Jun Yang  1 Simin Yang  1 Shanshan Zhou  1 Dongbo Lu  1 Liyan Ji  1 Zhongjun Li  1 Siwang Yu  2 Xiangbao Meng  3
Affiliations
  • 1. The State Key Laboratory of Natural and Biomimetic Drugs, Department of Chemical Biology, School of Pharmaceutical Sciences, Peking University, Beijing 100191, China.
  • 2. The State Key Laboratory of Natural and Biomimetic Drugs, Department of Chemical Biology, School of Pharmaceutical Sciences, Peking University, Beijing 100191, China. Electronic address: [email protected].

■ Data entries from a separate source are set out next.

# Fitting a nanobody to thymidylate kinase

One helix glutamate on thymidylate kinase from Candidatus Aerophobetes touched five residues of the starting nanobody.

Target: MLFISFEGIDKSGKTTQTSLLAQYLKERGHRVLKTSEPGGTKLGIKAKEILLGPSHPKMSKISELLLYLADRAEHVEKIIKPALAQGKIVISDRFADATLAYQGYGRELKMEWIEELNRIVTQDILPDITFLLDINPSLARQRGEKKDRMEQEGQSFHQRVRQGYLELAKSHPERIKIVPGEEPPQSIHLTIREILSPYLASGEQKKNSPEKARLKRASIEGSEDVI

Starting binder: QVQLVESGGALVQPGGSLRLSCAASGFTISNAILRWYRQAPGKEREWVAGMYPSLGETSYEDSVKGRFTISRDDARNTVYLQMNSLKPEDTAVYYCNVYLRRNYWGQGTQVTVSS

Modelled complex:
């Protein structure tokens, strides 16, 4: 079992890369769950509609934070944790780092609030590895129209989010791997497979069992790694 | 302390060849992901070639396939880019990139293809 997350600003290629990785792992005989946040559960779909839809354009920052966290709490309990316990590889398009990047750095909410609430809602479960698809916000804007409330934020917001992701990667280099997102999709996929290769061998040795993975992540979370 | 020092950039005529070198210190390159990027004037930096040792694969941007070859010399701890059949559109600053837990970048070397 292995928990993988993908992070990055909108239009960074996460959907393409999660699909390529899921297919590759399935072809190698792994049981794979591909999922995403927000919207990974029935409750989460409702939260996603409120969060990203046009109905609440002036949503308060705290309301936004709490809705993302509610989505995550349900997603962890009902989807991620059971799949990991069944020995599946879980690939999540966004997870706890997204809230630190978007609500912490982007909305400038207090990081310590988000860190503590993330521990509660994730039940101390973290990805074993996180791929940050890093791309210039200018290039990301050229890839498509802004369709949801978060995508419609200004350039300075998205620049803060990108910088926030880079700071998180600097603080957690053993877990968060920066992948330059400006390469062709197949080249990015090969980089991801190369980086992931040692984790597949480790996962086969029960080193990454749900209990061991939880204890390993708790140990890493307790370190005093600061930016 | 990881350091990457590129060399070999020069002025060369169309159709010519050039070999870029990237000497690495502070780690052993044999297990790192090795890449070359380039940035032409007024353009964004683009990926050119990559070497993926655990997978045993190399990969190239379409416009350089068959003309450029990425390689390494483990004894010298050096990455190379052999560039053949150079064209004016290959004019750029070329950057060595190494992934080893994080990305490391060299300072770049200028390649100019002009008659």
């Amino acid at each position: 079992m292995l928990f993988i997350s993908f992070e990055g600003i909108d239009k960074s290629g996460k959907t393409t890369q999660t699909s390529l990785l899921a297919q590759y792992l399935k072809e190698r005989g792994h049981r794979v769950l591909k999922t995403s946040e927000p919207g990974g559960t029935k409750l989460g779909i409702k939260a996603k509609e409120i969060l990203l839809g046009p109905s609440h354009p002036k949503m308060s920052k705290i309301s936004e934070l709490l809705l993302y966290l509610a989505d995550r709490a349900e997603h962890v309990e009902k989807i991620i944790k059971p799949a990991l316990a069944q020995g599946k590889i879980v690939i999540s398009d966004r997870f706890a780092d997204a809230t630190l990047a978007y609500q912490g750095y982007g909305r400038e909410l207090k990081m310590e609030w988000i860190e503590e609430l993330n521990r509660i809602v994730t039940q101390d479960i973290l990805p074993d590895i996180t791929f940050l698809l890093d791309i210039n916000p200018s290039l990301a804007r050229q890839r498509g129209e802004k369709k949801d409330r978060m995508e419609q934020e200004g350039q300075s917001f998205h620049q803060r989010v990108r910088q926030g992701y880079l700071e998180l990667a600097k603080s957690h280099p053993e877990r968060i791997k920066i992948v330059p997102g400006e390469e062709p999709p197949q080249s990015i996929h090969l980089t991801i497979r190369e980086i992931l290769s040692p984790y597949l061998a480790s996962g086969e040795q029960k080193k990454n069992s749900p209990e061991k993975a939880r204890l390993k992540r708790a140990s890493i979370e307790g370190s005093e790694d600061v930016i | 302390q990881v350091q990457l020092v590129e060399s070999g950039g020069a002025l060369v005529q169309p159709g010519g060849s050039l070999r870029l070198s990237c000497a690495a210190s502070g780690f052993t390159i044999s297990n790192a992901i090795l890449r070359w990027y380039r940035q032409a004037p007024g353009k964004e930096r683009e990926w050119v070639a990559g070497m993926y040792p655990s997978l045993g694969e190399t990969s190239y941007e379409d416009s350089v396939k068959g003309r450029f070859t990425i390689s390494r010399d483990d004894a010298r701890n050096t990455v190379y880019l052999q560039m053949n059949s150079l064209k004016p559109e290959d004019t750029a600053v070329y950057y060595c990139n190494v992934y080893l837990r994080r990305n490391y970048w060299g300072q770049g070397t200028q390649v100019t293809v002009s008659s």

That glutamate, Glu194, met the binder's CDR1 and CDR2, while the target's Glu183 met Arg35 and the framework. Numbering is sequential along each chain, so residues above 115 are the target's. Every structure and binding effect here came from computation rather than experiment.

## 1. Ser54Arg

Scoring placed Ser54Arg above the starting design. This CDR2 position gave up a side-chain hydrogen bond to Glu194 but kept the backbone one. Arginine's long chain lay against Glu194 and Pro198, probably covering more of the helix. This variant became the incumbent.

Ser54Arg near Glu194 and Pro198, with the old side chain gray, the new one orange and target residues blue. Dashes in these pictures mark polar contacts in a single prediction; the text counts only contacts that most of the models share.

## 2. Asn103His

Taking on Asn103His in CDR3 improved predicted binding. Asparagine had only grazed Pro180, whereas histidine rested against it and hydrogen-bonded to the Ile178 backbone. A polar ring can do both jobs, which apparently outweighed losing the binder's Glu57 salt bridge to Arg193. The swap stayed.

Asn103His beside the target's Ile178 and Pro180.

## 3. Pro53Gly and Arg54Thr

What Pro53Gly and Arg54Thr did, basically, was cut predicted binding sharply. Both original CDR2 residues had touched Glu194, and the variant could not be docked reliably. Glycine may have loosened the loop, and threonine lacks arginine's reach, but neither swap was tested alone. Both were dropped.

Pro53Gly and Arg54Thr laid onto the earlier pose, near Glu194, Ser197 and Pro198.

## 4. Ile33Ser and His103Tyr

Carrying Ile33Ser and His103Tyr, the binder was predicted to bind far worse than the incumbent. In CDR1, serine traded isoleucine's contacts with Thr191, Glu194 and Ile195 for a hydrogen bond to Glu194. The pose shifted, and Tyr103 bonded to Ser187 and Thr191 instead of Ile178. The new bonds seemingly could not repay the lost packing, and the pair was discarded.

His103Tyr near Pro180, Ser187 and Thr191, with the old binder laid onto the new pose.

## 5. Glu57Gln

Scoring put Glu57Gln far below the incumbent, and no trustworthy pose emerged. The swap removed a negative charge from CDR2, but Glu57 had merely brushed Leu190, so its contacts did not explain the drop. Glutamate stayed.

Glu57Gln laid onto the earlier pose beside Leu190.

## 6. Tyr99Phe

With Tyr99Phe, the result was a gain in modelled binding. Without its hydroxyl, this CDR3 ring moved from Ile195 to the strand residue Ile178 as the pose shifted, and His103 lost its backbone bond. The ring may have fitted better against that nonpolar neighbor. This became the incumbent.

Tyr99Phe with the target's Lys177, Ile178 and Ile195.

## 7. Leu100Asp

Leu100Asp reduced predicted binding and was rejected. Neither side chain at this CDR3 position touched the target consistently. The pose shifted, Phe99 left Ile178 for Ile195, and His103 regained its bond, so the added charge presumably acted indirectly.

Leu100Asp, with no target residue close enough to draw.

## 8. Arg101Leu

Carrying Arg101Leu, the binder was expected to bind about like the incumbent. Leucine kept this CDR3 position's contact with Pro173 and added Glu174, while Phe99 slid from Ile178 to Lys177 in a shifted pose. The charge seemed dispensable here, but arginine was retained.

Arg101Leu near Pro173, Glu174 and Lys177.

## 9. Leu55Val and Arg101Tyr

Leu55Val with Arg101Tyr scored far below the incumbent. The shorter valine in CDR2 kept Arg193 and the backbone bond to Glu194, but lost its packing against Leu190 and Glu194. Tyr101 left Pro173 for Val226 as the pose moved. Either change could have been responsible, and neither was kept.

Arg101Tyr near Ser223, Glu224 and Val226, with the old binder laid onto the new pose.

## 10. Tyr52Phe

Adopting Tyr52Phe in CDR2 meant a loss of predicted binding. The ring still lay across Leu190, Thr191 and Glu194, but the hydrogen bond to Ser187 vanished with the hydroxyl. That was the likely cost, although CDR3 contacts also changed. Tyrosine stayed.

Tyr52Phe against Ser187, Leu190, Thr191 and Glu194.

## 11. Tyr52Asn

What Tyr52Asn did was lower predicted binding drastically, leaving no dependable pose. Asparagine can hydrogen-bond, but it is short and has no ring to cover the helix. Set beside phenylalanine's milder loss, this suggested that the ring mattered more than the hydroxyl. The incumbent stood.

  • 3. The State Key Laboratory of Natural and Biomimetic Drugs, Department of Chemical Biology, School of Pharmaceutical Sciences, Peking University, Beijing 100191, China. Electronic address: [email protected].
Abstract

A series of benzenesulfonamide derivatives were synthesized and evaluated for their anti-proliferative activity and interaction with tubulin. These new derivatives showed significant activities against cellular proliferative and tubulin polymerization. Compound BA-3b proved to be the most potent compound with IC50 value ranging from 0.007 to 0.036 μM against seven Cancer cell lines, and three drug-resistant Cancer cell lines, which indicated a promising anti-cancer agent. The target tubulin was also verified by dynamic tubulin polymerization assay and tubulin intensity assay.

Keywords
Benzodiazepine; Benzothiazepine; Benzoxazepine; Sulfonamides; Tubulin-targeting agents.